What's more, the rotund marine mammals seem to be experiencing a baby boom. Of the 5,500 animals counted, 10 percent were calves, says the Great Barrier Reef Marine Park Authority report.

The last survey, in 2011, had found no calves at all following a powerful cyclone that stripped away seagrass, the herbivores' favorite food. (See "3D-Printed Reefs Offer Hope in Coral Bleaching Crisis.")

Since then, seagrass meadows have recovered along the shorelines, and so have dugongs. Females require a lot of the nutritious plants to have their babies.

It's “excellent news for this species, which is listed as vulnerable to extinction by the International Union for Conservation of Nature,” report co-author Susan Sobtzick, a coastal and estuarine ecologist at James Cook University, says by email.

Storms Bad for Seagrass

The dugong, one of four species of sea cow in the order Sirenia, live throughout shallow waters of the Indo-Pacific. The world’s largest population resides in northern Australia, from Shark Bay in the west to Morton Bay in the east. (Also see "More Than 6,000 Manatees Spotted in Florida—A Record.")

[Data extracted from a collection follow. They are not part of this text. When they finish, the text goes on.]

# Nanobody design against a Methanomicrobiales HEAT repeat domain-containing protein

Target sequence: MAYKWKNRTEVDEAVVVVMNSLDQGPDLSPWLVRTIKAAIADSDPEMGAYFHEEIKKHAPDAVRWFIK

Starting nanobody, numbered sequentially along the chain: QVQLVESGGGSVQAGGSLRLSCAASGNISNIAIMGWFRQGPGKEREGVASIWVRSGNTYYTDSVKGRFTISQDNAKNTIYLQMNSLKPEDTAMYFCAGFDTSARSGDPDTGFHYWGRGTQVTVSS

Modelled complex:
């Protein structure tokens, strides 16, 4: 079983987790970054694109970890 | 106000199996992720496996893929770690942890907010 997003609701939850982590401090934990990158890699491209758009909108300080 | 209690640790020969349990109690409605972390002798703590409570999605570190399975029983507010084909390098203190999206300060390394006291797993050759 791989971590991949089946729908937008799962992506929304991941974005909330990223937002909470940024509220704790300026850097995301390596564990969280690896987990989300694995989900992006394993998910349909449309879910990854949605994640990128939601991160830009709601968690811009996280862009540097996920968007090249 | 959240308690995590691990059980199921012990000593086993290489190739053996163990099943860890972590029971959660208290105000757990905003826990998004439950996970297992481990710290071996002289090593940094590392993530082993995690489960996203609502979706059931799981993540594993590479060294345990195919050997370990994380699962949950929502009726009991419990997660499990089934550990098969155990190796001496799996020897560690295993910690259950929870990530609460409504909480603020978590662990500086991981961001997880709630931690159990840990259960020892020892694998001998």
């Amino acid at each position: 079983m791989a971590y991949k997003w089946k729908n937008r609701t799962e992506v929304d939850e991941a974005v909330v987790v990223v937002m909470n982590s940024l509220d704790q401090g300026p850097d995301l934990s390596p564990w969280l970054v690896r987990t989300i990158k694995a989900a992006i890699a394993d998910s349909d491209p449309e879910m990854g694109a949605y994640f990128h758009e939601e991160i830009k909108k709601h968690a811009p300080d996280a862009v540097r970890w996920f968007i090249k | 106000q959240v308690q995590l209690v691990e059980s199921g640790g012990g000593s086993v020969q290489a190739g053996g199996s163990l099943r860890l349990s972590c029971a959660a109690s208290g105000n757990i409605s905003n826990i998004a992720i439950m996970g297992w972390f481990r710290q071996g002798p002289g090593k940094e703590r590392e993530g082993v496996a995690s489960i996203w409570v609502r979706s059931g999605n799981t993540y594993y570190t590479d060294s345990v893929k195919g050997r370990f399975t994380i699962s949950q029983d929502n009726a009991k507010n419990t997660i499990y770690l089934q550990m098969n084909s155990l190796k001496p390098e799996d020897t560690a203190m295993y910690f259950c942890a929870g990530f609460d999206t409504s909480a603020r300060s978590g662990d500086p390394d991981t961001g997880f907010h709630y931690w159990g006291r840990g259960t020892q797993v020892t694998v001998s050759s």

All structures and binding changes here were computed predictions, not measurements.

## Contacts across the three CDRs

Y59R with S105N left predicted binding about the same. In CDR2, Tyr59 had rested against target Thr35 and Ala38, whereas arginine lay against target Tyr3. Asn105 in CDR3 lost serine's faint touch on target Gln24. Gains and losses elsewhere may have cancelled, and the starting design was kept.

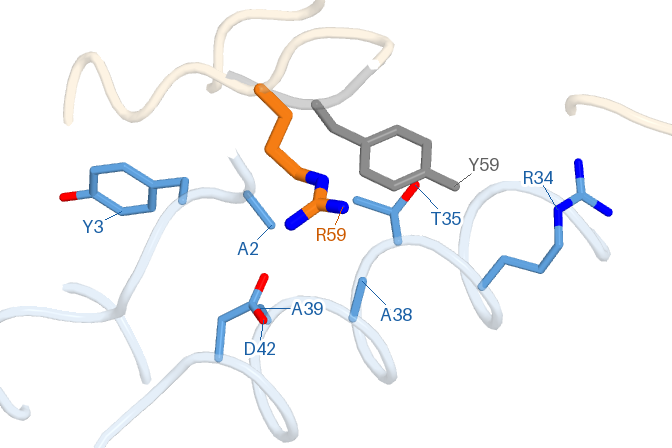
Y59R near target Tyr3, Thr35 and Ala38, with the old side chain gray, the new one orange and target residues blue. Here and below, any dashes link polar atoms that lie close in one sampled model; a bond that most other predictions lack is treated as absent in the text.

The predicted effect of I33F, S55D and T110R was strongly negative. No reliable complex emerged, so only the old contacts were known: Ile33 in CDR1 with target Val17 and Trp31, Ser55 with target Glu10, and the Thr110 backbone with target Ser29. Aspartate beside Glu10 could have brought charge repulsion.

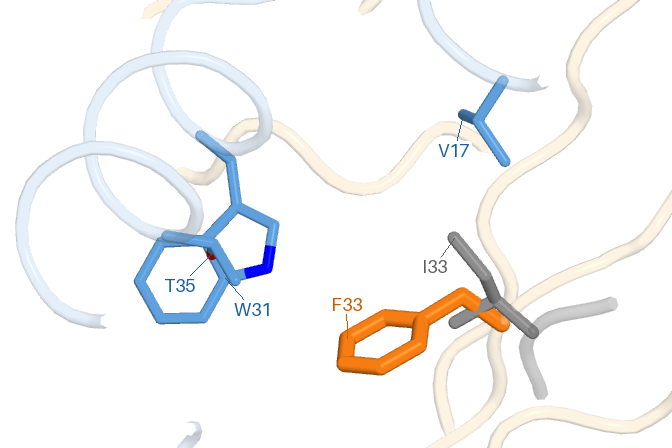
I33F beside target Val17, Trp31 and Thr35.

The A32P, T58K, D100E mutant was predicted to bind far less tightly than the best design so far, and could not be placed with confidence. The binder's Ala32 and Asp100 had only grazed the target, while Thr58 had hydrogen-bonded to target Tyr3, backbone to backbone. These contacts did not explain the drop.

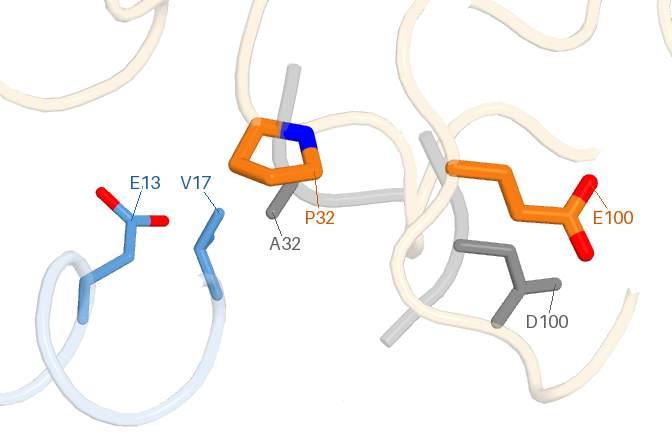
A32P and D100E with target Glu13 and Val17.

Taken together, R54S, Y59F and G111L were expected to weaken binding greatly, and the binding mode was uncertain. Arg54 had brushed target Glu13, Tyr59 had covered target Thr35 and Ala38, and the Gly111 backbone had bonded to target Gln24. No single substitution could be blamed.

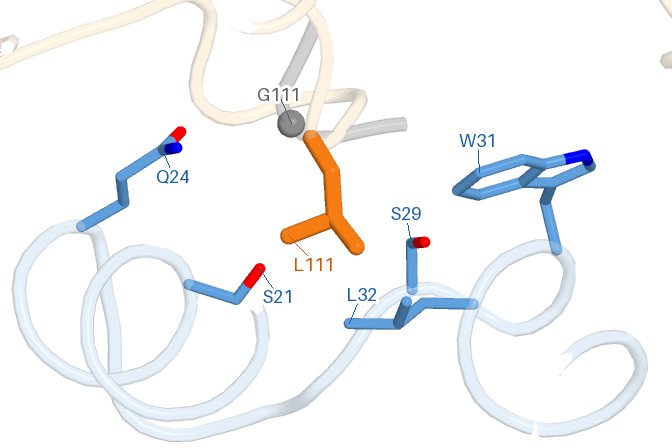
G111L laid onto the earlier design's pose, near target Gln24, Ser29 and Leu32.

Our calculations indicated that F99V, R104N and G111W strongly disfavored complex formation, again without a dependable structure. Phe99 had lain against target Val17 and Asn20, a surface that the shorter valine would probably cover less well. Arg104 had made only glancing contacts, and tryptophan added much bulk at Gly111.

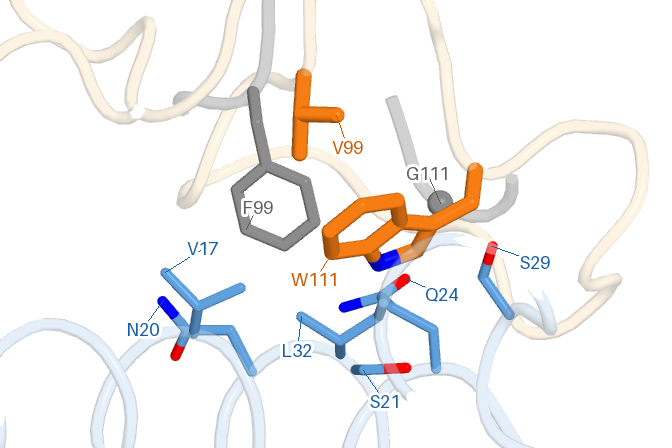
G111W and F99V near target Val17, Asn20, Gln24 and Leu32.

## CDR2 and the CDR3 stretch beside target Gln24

Historically, the slow-moving animals were easy targets for hunters, but their biggest threats today are coastal development and loss of seagrass meadows, as well as the risk of entanglement in fishing nets and shark nets, which protect some Australian bathing beaches.

Nine months after Cyclone Yasi barrelled through in 2011, "the estimated size of the dugong population was the lowest since surveys began in 1986,” Sobtzick says. Scientists found fewer than 600 animals; 187 were dead or dying, stranded along the coast.

Extensive flooding in the wake of Yasi flushed sediments into the ocean, likely killing the seagrass.

Janet Lanyon, an expert on dugongs at the University of Queensland not involved in the new report, adds that "seagrasses are low in nutrients and energy, and dugongs need to eat a lot to maintain body condition."

"The future for dugongs is not good if we keep having these severe rainfall and coastal flood events," Lanyon says. "If climate change results in more frequent severe weather, then dugong populations will undoubtedly suffer."

It's unknown whether rapidly warming seas, which have caused huge swaths of coral to bleach and die in the Great Barrier Reef, have a harmful effect on dugongs, experts say.

Cautious Celebration

An uptick in baby dugongs is a “huge reason to celebrate,” says Tooni Mahto, senior marine campaigner at the nonprofit Australian Marine Conservation Society in Brisbane.

But she also urged caution.

"The dugong population up there is still only at about 3 to 5 percent of historical numbers," says Mahto, who was not involved in the new report.

Dugongs have been hit hard by development in southern Queensland; for instance, shark-proof nets installed around beaches have entangled some dugongs, causing them to drown, Mahto says.

“Because dugongs have such a slow recovery rate—they don’t produce many offspring—some of the increase in the southern population must be because of immigration from farther north,” Mahto adds.

“So, I don’t think the results are saying the dugong population is exploding in the southern area, they are saying they have increased from a previously disastrous survey season.”

The report authors agree that dugong populations shift as the animals migrate in search of lusher seagrass, but it's still encouraging that the returning plants have boosted their numbers.